On Thursday the provincial government will hand down an austerity budget expected to contain, among other things, the privatization or semi-privatization of public services, cuts to social programs and reduced investments in education and healthcare.
Last week Finance Minister Cathy Bennet told media “there is not one single choice in this budget — not one — that is a happy one.”
The Liberal government has been bracing the people of Newfoundland and Labrador for austerity, an apparent effort to soften the blow of what some observers say could be a major turn to the right following in the footsteps of neoliberal governments in Canada and elsewhere.
Since the Nov. 30 provincial election Premier Dwight Ball, Bennett and others have promoted the idea that the province is facing an economic crisis and that “the status quo is not an option” in addressing it, Ball said in December.
“The choices will not be easy,” Bennett added during the government’s first fiscal update, three days before Christmas.
Dealing with the province’s finances “requires a new approach — one that is open, transparent and engages the public in meaningful ways,” the premier said in January at the launch of the Government Renewal Initiative, an undertaking that featured community consultations around the province as the government sought out ideas on how to cut spending and increase revenues.
“The questions we will be asked will challenge us to think beyond ourselves as individuals. We are being asked to balance our wants against our needs,” Bennett said at the Jan. 12 press conference.
The government’s efforts to contextualize the provincial deficit and recession as a crisis, while launching a consultative process to signify democratic decision-making, and in describing its exploration of cuts within government as “bold” thinking, which intentionally or unintentionally gives the appearance of strong leadership, all support the government’s justification that it has no choice but to implement an austerity plan.

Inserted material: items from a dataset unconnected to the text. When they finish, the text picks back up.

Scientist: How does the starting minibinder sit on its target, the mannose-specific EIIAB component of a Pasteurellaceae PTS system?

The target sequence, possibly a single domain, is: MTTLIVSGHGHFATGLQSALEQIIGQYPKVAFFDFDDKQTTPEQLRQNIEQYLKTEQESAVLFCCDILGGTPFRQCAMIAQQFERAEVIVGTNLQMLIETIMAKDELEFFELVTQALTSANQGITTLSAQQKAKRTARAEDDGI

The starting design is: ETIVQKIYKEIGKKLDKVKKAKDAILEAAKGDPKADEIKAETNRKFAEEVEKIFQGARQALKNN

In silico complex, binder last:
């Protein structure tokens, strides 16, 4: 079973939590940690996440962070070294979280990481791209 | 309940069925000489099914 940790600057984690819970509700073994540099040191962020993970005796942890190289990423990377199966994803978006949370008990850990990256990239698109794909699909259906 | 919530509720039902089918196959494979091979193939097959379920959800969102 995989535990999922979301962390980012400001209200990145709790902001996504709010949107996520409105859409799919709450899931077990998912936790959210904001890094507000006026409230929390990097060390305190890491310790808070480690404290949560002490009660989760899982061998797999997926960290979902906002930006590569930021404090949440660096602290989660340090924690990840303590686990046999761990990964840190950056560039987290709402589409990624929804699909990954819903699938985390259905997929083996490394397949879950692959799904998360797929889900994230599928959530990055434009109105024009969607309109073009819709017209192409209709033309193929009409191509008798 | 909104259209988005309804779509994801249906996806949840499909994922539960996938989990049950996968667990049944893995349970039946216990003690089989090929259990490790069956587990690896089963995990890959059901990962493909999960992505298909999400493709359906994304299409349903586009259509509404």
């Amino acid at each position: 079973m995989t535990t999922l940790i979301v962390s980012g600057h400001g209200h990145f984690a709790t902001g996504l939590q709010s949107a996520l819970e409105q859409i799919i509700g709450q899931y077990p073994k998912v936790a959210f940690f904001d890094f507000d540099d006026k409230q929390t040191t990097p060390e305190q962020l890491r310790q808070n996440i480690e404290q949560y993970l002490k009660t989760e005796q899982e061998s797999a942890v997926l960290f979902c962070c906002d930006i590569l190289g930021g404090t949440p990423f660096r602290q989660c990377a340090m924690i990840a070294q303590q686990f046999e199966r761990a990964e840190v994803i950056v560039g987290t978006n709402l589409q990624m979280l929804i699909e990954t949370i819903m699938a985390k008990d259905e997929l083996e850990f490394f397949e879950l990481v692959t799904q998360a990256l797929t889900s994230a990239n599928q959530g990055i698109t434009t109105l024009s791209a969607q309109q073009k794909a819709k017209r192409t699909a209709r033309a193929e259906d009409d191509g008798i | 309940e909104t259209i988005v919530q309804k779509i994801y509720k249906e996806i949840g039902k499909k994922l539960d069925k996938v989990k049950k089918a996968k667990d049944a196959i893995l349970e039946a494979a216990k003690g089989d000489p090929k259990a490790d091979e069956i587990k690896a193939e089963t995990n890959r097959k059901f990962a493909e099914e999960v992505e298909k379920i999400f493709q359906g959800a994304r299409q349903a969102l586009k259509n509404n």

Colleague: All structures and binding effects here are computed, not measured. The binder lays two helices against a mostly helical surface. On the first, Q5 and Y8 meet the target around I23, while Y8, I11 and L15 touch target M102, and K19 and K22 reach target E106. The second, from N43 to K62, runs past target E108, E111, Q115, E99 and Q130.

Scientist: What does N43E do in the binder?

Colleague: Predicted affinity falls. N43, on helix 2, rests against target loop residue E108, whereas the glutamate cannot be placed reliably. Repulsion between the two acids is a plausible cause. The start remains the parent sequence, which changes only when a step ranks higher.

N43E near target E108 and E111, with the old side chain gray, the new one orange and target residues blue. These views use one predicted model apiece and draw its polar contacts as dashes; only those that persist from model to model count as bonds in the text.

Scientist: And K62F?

But an economist who met with Bennett and Premier Dwight Ball just two months ago says the Liberals do in fact have clear choices in how they address the province’s deficit, and that those choices are fairly clear-cut.
David Thompson, an independent economist from British Columbia, told The Independent on Wednesday that the Ball Government “definitely does have a choice,” and that cuts to social spending that could disproportionately affect the most vulnerable people in the province and decrease the quality of life for some more than others are not inevitable.
“The government has plenty of room to improve its fiscal position by increasing revenues and doesn’t have to engage in cuts at all,” said Thompson, who made his case in a meeting with Ball and Bennett last February, during which Thompson said the premier and finance minister were receptive to his suggestions and asked lots of questions about the proposal.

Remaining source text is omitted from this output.